• **ABOUT THIS EXERCISE**
Every line below from the one containing "R to E at position 71, in" through the one containing "R to E at position 71, with" is to be printed exactly, with the pictures omitted.

Stored items from a collection:
::::

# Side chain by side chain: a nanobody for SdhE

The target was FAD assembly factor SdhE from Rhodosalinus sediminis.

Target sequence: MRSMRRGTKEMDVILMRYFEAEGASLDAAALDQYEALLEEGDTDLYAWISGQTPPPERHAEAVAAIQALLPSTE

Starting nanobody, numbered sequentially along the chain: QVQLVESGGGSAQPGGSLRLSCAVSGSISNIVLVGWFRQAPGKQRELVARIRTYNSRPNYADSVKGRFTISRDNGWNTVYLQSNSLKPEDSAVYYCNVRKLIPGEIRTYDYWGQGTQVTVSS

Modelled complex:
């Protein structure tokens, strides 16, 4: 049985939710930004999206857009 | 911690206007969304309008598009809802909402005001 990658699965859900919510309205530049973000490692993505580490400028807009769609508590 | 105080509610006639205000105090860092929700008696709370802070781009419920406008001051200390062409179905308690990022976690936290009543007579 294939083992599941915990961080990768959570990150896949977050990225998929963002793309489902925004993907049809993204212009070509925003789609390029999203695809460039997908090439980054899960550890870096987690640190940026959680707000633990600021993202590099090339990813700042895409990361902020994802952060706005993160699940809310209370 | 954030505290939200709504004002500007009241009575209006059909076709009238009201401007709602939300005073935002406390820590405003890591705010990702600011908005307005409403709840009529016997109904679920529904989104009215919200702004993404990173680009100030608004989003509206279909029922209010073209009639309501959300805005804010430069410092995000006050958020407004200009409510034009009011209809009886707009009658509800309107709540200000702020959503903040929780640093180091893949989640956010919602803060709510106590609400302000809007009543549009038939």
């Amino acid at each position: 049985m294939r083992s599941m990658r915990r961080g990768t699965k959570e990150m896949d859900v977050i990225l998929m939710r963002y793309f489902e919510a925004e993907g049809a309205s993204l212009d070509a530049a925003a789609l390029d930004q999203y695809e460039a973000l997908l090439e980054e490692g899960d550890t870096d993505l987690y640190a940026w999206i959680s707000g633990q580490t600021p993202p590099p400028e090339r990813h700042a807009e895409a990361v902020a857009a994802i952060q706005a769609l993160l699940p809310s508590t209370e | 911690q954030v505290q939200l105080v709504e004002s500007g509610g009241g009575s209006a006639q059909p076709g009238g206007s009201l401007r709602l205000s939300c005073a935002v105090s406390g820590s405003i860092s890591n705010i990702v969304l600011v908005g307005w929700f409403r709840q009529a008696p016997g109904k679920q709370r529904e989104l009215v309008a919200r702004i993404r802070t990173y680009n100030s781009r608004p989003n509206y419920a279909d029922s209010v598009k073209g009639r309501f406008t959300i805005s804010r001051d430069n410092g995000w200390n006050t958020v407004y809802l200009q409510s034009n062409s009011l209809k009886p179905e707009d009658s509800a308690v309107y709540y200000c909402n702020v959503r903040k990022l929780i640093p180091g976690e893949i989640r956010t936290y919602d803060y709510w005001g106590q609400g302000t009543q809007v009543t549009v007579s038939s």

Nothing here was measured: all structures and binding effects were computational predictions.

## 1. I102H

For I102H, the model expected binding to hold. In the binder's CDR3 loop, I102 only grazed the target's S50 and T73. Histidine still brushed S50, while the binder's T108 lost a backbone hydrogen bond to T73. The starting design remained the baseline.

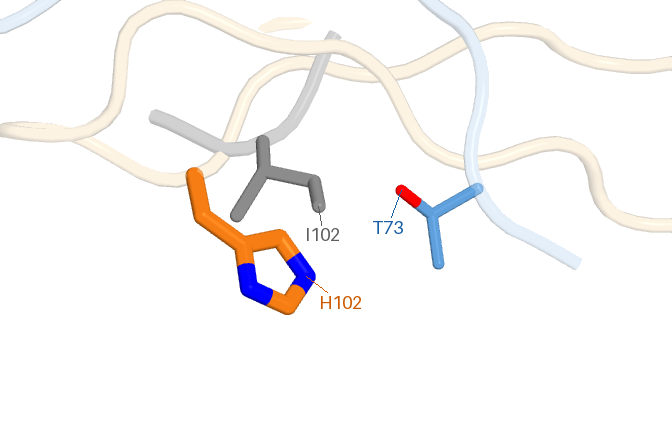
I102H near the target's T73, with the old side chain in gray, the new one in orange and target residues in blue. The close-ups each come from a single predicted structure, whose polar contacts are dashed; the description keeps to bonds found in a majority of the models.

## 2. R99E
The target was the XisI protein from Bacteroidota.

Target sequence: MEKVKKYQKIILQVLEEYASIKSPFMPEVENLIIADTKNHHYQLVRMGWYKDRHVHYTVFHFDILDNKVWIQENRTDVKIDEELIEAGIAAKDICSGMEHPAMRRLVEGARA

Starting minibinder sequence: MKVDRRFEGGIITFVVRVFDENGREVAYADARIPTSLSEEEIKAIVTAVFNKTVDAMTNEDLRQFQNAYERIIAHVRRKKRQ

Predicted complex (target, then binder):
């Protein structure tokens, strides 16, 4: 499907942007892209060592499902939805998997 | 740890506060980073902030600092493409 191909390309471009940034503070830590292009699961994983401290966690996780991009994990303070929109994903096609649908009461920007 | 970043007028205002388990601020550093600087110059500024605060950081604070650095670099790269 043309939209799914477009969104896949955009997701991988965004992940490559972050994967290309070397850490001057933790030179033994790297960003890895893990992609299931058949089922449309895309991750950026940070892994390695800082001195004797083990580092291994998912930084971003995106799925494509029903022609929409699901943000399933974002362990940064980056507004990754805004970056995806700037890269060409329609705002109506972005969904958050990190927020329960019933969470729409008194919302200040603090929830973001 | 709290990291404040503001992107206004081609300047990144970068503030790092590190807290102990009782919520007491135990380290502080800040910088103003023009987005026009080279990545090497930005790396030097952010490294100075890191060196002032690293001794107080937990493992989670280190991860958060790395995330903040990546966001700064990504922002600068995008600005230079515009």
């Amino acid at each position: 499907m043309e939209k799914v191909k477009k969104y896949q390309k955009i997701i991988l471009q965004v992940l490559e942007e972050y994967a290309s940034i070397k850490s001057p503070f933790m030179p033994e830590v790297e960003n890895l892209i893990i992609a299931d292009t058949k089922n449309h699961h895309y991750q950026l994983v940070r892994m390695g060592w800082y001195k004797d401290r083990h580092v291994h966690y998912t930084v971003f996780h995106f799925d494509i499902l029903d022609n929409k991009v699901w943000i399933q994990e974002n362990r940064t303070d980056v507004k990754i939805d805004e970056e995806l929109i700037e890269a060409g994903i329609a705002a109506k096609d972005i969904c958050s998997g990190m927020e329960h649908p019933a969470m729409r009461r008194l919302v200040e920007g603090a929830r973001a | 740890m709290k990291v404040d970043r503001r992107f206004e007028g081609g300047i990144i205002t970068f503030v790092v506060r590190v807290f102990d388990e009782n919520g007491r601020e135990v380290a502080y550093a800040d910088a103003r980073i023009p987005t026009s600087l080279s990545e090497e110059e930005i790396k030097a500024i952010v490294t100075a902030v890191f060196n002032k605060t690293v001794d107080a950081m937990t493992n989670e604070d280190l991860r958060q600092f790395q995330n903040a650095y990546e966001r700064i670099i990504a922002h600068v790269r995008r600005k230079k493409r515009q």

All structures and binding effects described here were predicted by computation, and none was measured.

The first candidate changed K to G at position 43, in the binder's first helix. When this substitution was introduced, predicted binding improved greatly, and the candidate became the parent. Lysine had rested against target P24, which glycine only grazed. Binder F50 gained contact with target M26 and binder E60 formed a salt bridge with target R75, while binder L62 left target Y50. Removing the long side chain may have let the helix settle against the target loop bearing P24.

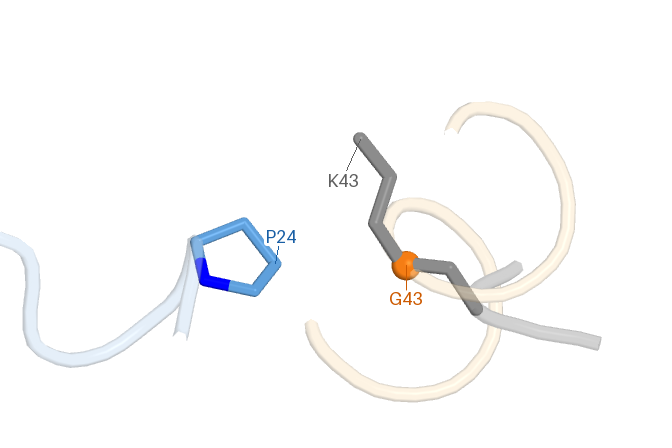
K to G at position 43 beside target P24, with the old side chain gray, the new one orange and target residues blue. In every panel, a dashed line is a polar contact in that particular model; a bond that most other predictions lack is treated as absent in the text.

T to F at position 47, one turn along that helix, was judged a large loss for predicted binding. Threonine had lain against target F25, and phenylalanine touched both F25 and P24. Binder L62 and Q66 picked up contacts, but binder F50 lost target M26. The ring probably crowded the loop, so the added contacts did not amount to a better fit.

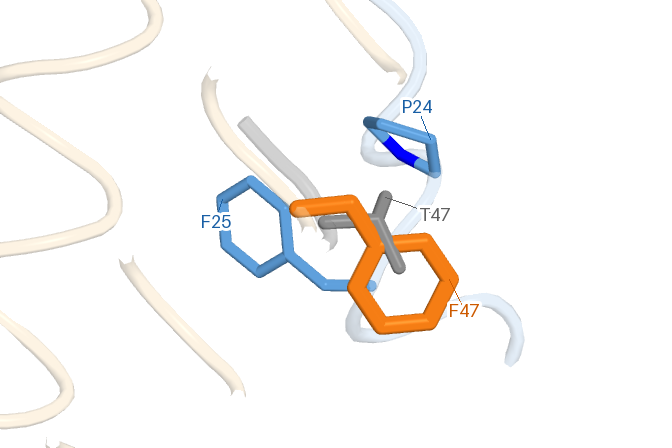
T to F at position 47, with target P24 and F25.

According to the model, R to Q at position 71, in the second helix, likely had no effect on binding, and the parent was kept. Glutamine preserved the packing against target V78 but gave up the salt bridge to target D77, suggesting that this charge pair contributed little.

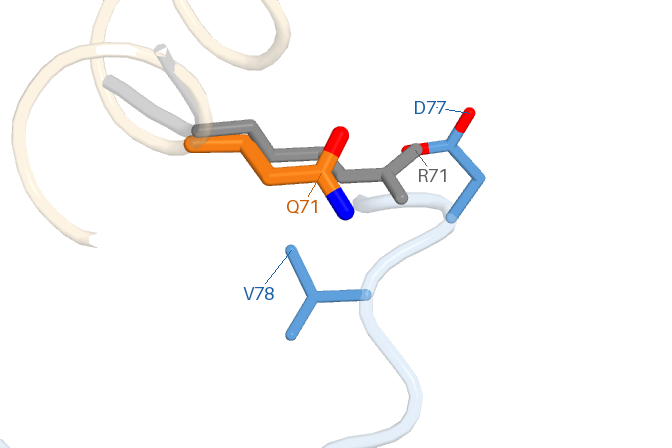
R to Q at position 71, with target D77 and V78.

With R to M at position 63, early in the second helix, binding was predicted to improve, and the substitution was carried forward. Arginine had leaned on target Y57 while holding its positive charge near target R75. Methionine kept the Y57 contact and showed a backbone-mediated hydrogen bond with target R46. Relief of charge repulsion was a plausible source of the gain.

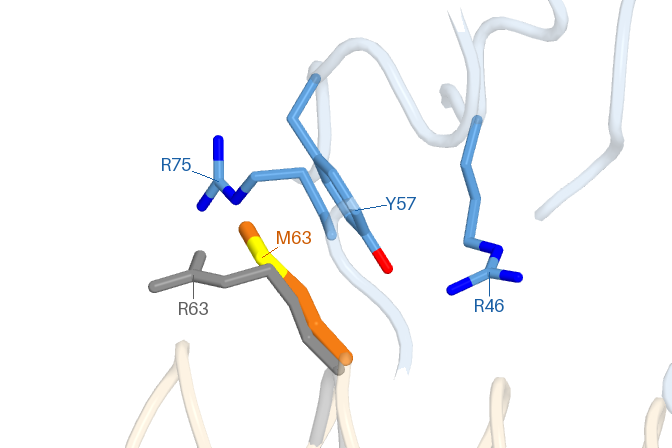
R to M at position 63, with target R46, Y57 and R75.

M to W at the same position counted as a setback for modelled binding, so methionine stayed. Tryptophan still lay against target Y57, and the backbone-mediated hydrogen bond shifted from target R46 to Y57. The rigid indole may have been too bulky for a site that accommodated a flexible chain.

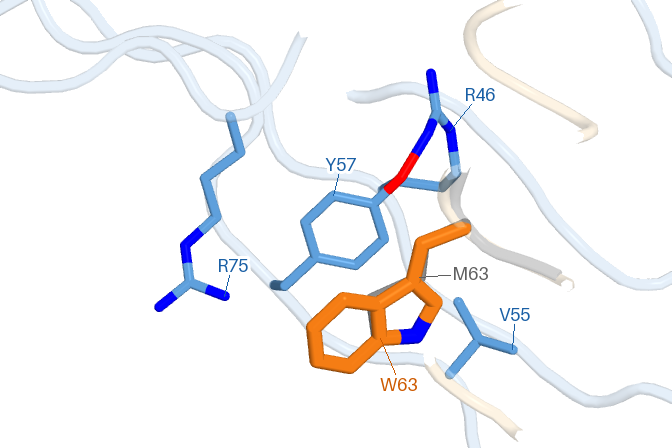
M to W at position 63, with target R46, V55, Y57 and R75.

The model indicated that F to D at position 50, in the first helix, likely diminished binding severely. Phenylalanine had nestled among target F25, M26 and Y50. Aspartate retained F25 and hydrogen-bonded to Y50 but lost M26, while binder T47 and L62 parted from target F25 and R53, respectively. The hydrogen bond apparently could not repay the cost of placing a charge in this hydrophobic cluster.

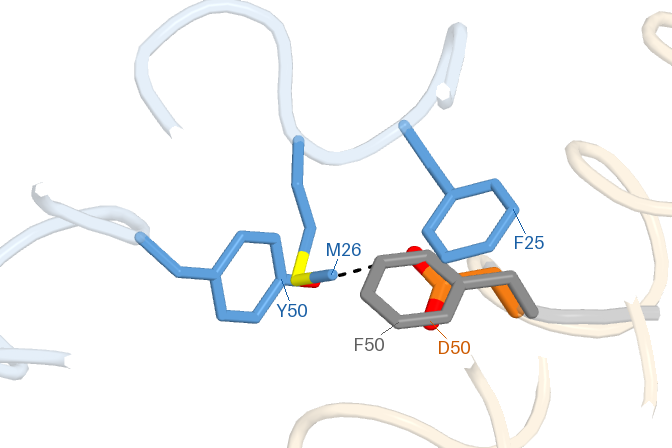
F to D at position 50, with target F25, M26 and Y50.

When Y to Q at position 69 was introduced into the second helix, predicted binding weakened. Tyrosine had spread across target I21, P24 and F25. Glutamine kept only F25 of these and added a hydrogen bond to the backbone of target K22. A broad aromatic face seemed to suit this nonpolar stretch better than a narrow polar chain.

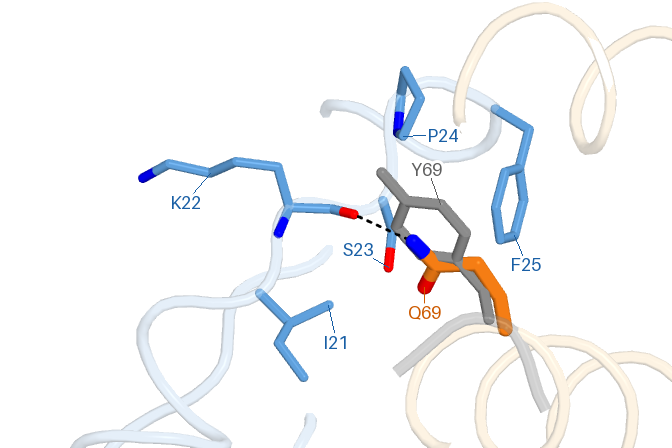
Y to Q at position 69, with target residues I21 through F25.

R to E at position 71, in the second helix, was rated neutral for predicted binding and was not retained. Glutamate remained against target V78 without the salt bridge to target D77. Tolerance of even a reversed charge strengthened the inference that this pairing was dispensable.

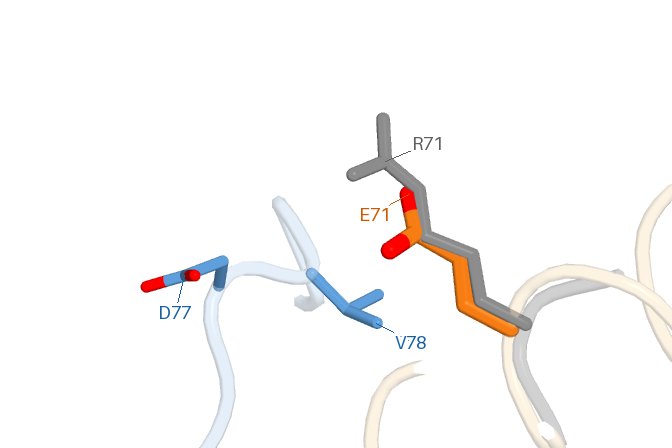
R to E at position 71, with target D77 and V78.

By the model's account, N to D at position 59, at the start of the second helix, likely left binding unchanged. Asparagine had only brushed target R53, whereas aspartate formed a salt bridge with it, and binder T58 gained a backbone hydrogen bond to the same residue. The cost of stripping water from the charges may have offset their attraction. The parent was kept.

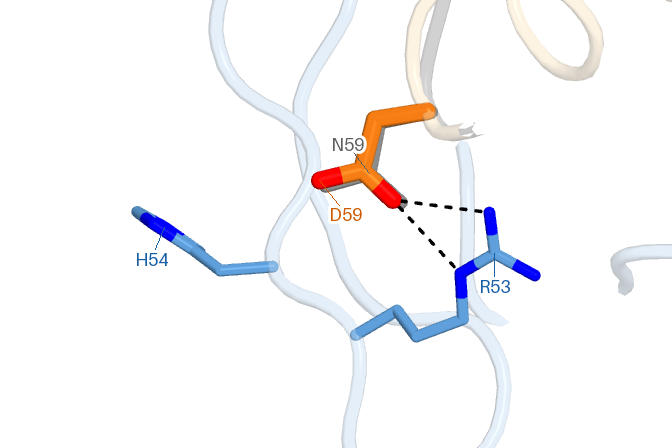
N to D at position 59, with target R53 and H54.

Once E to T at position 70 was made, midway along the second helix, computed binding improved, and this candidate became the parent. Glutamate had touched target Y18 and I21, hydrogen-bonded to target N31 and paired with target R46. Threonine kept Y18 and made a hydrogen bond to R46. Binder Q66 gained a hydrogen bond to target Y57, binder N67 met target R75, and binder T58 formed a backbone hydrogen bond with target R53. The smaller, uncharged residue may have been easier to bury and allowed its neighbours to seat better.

::::

• **RESULT FOR THIS TASK**
R to E at position 71, in the second helix, was rated neutral for predicted binding and was not retained. Glutamate remained against target V78 without the salt bridge to target D77. Tolerance of even a reversed charge strengthened the inference that this pairing was dispensable.

R to E at position 71, with target D77 and V78.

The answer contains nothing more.